Taking the above into account, it is clear that ideally, next to the susceptibility testing result, also other information should be available in the C&ST report or should be easily obtained from the involved microbiology lab or an infectious disease specialist (Guardabassi, Prescott 2015). Some examples of important interpretive information are: the treatment regimens linked with the clinical breakpoints, reliability of used clinical breakpoints, and advice on whether specific antimicrobial agents are first choice or rather last resort agents according to (inter)national guidelines. Considering the fact that in certain circumstances, specific susceptibility results may not accurately predict treatment efficacy, clinical progress and response to treatment remain important features for (re)evaluation of antimicrobial management, next to C&ST results.
Speeding Up the Process
Especially in emergency and critical care patients, sample-to-result time can be vital (Kollef et al. 2021). There are currently various technical possibilities to obtain information on specific pathogens or resistance mechanisms within a few hours, but the lack of affordable veterinary applications and both logistic and organizational issues may prohibit significant time savings can be achieved (see lecture Advanced Microbiology Techniques: What Are the Possibilities?).
References
1. CLSI. Understanding susceptibility test data as a component of antimicrobial stewardship in veterinary settings. CLSI Report VET09. 1st ed. Wayne, PA: Clinical and Laboratory Standards Institute; 2019.

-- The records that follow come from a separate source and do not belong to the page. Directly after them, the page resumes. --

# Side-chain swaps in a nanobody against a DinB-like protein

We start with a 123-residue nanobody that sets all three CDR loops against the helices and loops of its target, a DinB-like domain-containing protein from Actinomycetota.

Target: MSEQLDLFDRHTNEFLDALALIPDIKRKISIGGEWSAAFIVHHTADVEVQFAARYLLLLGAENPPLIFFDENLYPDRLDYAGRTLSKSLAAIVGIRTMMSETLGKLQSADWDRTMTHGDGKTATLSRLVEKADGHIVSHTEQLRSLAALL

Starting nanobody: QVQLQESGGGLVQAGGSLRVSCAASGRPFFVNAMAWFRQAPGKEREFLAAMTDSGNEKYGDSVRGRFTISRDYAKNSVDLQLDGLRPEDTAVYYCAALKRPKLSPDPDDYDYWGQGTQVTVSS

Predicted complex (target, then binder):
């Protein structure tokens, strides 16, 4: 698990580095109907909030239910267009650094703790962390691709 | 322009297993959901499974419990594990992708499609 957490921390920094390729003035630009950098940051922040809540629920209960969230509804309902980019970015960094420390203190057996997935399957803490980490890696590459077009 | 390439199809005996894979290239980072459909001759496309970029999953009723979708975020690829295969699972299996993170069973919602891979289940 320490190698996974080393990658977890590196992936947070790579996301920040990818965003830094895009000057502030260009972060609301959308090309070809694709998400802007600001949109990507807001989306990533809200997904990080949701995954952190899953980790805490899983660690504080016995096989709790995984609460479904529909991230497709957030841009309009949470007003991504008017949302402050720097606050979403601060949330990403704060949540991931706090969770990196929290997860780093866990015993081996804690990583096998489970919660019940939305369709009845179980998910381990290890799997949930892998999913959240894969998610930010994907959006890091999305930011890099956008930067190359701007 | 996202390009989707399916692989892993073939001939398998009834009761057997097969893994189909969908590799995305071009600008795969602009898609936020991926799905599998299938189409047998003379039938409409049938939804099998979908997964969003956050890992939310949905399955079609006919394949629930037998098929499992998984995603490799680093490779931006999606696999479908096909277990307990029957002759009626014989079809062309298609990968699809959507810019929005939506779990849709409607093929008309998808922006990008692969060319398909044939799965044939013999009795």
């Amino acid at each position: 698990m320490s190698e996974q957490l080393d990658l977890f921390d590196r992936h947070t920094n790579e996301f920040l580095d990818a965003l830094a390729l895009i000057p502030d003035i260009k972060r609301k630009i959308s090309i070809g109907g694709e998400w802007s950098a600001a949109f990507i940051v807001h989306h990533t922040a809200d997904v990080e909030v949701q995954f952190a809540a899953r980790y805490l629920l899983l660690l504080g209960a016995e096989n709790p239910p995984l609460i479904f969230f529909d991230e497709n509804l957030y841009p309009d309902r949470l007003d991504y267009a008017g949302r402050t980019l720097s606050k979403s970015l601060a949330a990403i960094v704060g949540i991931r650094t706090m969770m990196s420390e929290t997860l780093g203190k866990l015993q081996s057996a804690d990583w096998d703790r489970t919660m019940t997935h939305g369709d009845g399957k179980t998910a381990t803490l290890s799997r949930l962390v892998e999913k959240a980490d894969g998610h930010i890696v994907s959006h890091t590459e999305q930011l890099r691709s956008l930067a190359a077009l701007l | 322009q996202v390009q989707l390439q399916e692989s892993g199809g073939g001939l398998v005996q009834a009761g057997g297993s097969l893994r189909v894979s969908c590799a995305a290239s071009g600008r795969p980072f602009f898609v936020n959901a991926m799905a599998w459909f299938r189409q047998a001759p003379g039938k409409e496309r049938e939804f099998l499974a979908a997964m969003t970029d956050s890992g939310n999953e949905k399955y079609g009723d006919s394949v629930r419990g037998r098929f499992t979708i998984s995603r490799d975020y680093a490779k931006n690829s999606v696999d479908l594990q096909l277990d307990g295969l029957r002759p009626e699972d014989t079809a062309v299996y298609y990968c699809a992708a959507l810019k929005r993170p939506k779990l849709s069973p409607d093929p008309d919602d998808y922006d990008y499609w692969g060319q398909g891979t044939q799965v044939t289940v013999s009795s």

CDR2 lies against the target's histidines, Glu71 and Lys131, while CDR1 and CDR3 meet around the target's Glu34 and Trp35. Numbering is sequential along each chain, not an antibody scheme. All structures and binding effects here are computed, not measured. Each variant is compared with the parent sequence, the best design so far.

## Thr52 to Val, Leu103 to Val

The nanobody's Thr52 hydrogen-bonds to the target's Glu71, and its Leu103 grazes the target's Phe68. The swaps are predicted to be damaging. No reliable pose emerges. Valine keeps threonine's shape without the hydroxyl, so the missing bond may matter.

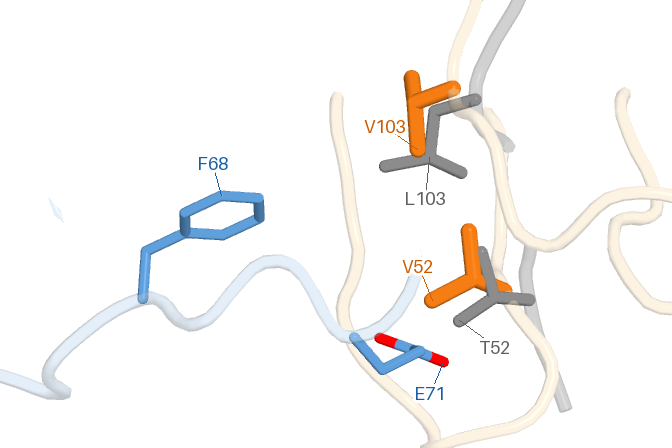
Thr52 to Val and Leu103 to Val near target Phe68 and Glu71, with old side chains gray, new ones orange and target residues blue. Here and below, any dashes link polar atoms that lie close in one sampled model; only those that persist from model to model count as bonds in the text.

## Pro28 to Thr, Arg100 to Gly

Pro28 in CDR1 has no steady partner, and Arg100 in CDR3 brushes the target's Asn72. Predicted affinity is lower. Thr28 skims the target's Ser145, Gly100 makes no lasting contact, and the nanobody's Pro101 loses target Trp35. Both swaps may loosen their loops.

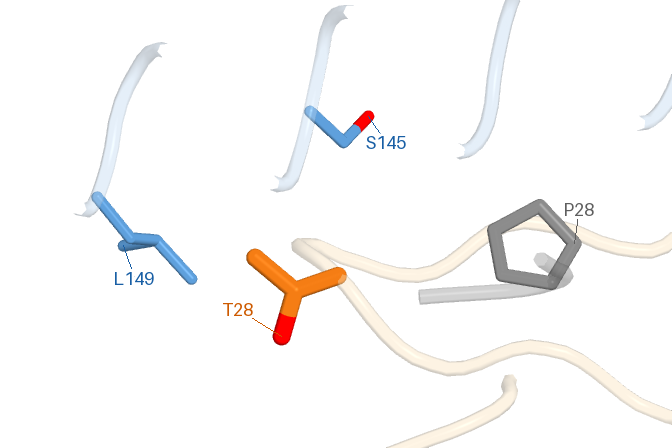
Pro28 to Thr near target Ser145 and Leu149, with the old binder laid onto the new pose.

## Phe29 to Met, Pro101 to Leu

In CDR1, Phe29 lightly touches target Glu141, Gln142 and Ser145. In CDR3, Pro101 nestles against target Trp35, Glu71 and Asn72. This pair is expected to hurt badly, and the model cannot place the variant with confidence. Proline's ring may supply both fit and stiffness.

2. Guardabassi L, Prescott JF. Antimicrobial stewardship in small animal veterinary practice: from theory to practice. Vet Clin North Am Small Anim Pract. 2015;45(2):361–376.
3. Lhermie G, La Ragione RM, Weese JS, Olsen JE, Christensen JP, Guardabassi L. Indications for the use of highest priority critically important antimicrobials in the veterinary sector. J Antimicrob Chemother. 2020;75(7):1671–1680.
4. Kollef MH, Shorr AF, Bassetti M, Timsit JF, Micek ST, Michelson AP, Garnacho-Montero J. Timing of antibiotic therapy in the ICU. Crit Care. 2021;25(1):360.